- Provided data -
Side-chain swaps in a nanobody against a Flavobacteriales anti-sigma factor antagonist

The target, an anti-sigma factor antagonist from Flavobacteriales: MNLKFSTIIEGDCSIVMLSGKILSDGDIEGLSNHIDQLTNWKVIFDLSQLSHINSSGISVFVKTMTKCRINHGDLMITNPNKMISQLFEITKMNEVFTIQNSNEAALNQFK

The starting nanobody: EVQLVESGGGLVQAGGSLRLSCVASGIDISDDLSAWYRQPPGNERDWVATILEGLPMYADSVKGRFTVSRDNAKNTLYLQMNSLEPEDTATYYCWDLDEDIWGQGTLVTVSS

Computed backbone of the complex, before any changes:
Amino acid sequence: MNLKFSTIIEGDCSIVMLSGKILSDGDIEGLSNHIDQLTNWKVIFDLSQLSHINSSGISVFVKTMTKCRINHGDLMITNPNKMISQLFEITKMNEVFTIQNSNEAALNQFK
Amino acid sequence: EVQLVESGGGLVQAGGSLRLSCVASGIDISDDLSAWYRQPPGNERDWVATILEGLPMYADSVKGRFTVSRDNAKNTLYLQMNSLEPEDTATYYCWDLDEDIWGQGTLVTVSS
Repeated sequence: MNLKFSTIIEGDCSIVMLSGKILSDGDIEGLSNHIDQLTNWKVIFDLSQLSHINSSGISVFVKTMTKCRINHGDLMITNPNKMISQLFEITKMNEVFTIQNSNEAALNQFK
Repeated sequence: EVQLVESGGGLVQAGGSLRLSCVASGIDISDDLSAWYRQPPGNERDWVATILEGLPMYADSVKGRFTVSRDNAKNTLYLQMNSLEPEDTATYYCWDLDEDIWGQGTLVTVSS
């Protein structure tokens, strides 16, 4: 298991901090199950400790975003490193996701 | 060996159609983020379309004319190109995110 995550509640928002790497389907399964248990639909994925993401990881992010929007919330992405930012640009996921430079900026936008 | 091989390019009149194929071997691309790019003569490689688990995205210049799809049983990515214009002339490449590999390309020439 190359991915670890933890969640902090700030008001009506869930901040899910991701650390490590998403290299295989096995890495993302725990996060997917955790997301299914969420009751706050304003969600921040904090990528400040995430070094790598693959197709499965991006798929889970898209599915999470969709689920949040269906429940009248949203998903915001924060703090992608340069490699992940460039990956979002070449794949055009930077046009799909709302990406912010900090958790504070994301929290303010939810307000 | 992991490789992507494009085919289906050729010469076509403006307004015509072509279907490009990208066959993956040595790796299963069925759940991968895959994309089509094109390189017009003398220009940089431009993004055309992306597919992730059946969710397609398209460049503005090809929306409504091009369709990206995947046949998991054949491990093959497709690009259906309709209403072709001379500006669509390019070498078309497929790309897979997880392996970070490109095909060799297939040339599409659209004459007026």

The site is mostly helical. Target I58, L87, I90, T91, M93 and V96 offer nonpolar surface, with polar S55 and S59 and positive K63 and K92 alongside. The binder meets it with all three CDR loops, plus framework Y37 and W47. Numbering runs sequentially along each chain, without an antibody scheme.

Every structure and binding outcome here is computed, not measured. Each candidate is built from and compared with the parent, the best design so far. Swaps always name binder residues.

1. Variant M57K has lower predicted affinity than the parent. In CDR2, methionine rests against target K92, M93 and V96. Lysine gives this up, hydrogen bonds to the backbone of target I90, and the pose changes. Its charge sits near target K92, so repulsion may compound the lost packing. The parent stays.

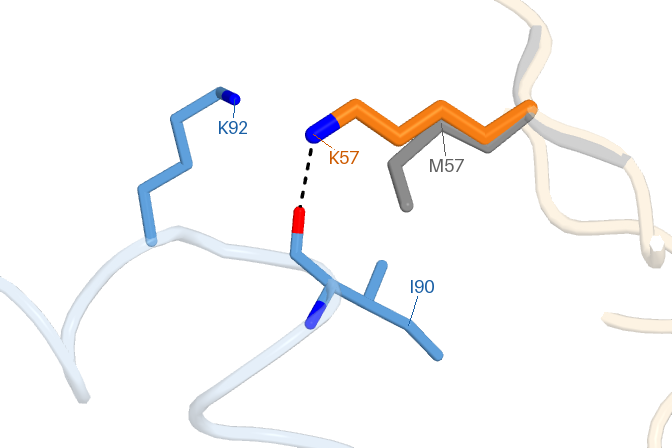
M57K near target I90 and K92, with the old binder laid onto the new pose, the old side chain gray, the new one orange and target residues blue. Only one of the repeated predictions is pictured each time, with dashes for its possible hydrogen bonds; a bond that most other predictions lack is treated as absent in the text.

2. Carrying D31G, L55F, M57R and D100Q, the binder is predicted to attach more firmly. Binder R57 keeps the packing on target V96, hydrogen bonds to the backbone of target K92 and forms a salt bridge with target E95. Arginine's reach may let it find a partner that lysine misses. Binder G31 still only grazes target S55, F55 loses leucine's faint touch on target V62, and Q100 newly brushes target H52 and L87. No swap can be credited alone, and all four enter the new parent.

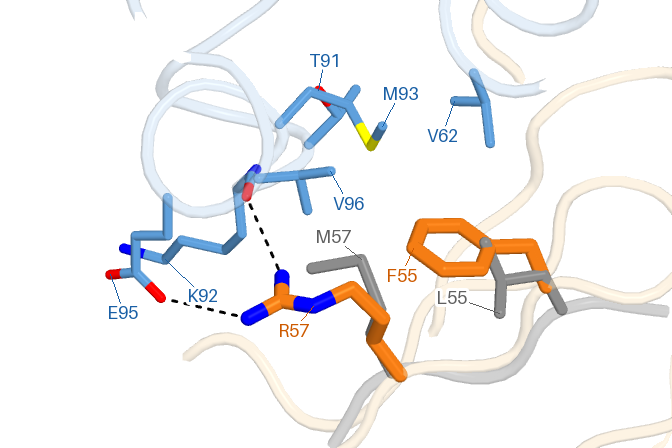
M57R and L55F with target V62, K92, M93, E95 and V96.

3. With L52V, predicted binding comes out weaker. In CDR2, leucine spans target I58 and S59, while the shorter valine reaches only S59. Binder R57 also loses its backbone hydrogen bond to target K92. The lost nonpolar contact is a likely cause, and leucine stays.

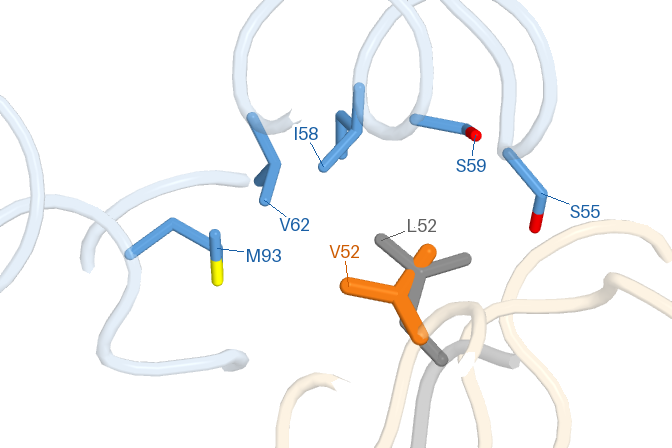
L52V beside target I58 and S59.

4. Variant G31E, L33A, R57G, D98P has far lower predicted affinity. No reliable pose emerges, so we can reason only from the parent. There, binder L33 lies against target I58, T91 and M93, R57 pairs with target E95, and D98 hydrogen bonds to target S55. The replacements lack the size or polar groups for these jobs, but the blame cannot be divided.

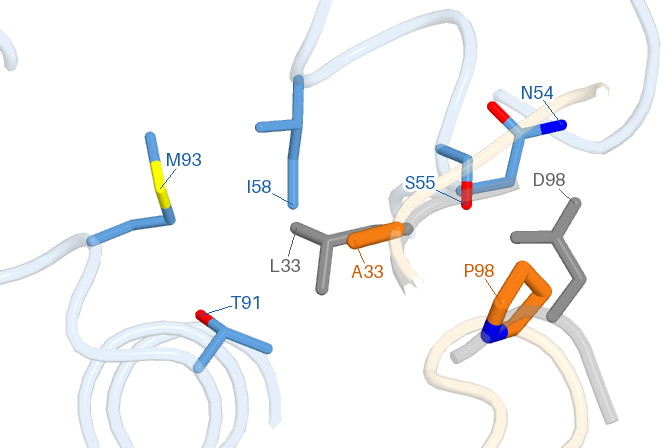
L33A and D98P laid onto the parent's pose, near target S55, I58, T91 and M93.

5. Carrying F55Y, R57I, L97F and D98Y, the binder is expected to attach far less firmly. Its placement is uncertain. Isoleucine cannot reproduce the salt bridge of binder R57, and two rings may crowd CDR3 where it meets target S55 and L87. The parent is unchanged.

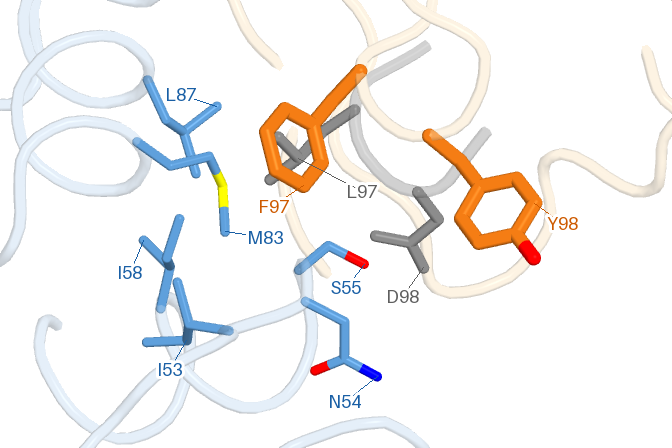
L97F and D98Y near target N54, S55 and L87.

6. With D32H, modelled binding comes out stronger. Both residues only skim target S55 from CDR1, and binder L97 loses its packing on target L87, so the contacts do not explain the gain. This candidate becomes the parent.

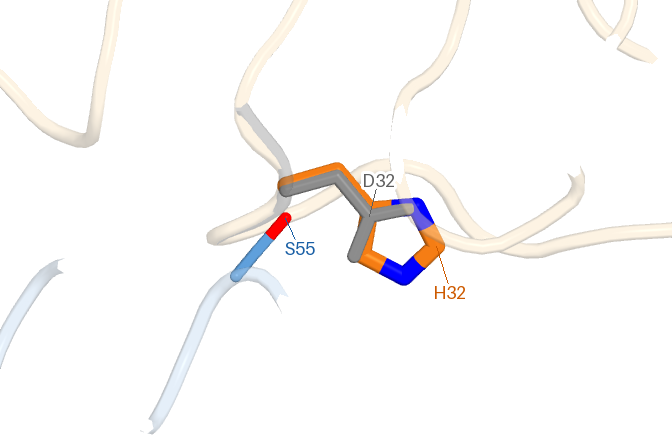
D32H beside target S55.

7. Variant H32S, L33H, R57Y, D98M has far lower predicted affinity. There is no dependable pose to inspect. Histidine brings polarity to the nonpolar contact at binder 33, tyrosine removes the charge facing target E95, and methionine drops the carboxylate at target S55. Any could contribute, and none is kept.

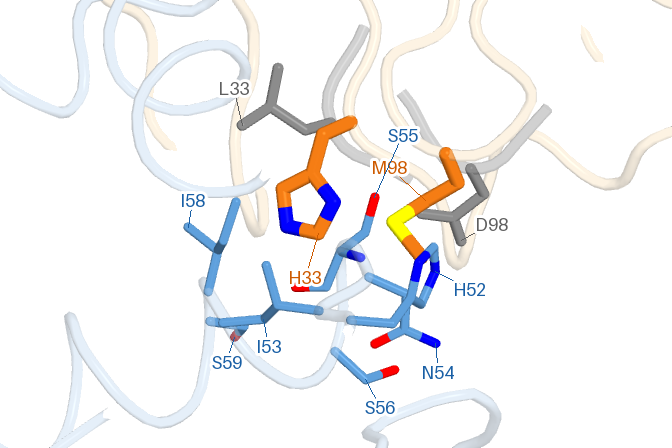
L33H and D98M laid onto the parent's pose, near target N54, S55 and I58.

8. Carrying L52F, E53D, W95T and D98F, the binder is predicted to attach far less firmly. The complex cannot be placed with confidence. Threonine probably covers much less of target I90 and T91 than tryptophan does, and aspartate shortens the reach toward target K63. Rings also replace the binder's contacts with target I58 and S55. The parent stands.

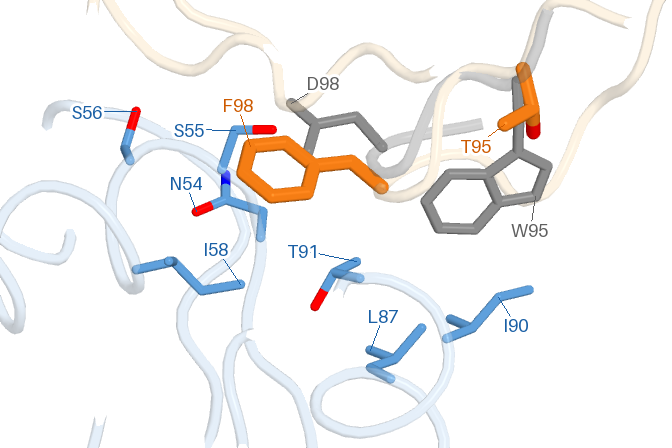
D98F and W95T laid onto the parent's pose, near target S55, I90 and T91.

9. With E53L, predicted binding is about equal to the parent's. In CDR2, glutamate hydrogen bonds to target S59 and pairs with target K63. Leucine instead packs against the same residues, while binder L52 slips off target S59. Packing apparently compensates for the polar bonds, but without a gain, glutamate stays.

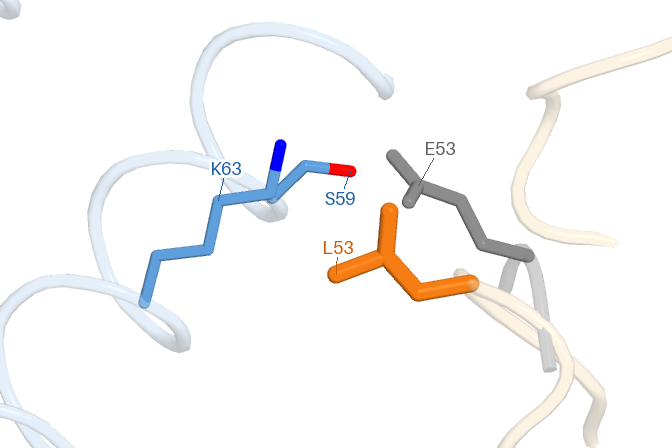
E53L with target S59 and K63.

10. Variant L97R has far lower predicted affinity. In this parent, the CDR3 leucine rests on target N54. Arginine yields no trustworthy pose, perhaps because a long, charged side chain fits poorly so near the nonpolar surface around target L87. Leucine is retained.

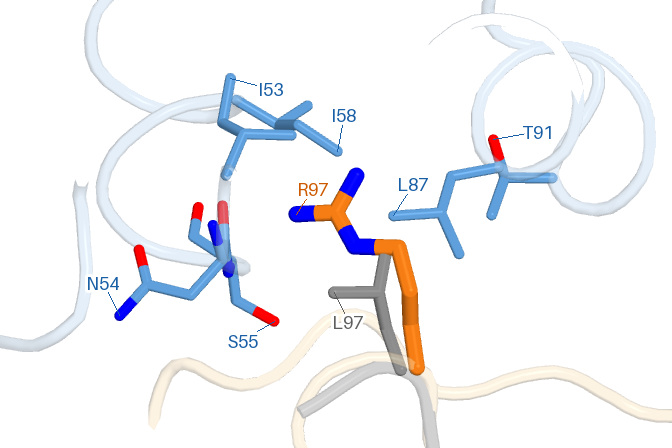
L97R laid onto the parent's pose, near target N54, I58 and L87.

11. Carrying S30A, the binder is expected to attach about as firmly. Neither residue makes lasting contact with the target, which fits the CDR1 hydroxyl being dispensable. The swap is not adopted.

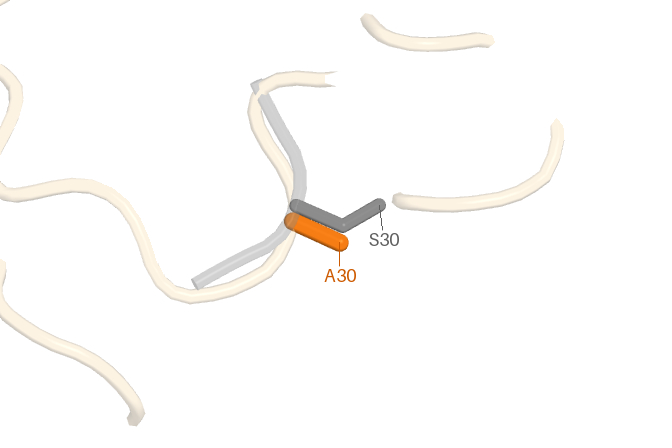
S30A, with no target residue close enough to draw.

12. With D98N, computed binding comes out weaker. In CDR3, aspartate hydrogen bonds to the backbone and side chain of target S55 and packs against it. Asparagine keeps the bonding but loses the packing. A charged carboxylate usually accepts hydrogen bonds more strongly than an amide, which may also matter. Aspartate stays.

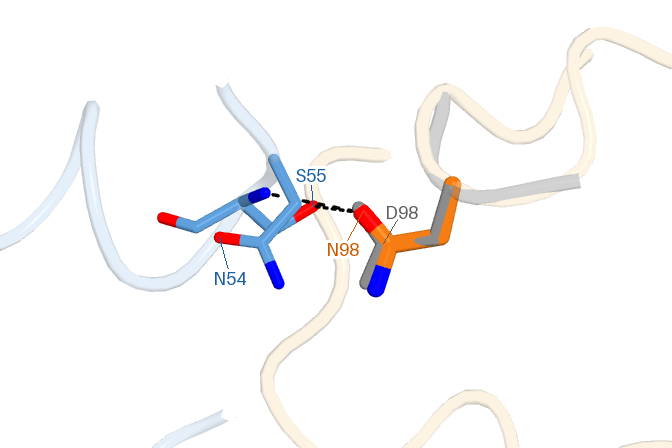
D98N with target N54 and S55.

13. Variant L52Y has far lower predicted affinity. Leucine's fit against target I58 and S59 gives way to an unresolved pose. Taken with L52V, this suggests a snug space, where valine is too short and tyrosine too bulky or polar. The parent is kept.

- To do -
Each line above starting at the one holding "S30A, with no" and ending at the one holding "D98N with target N54 and S55." should be set down exactly as it stands, both ends included, with no pictures.

- Response area -
S30A, with no target residue close enough to draw.

12. With D98N, computed binding comes out weaker. In CDR3, aspartate hydrogen bonds to the backbone and side chain of target S55 and packs against it. Asparagine keeps the bonding but loses the packing. A charged carboxylate usually accepts hydrogen bonds more strongly than an amide, which may also matter. Aspartate stays.

D98N with target N54 and S55.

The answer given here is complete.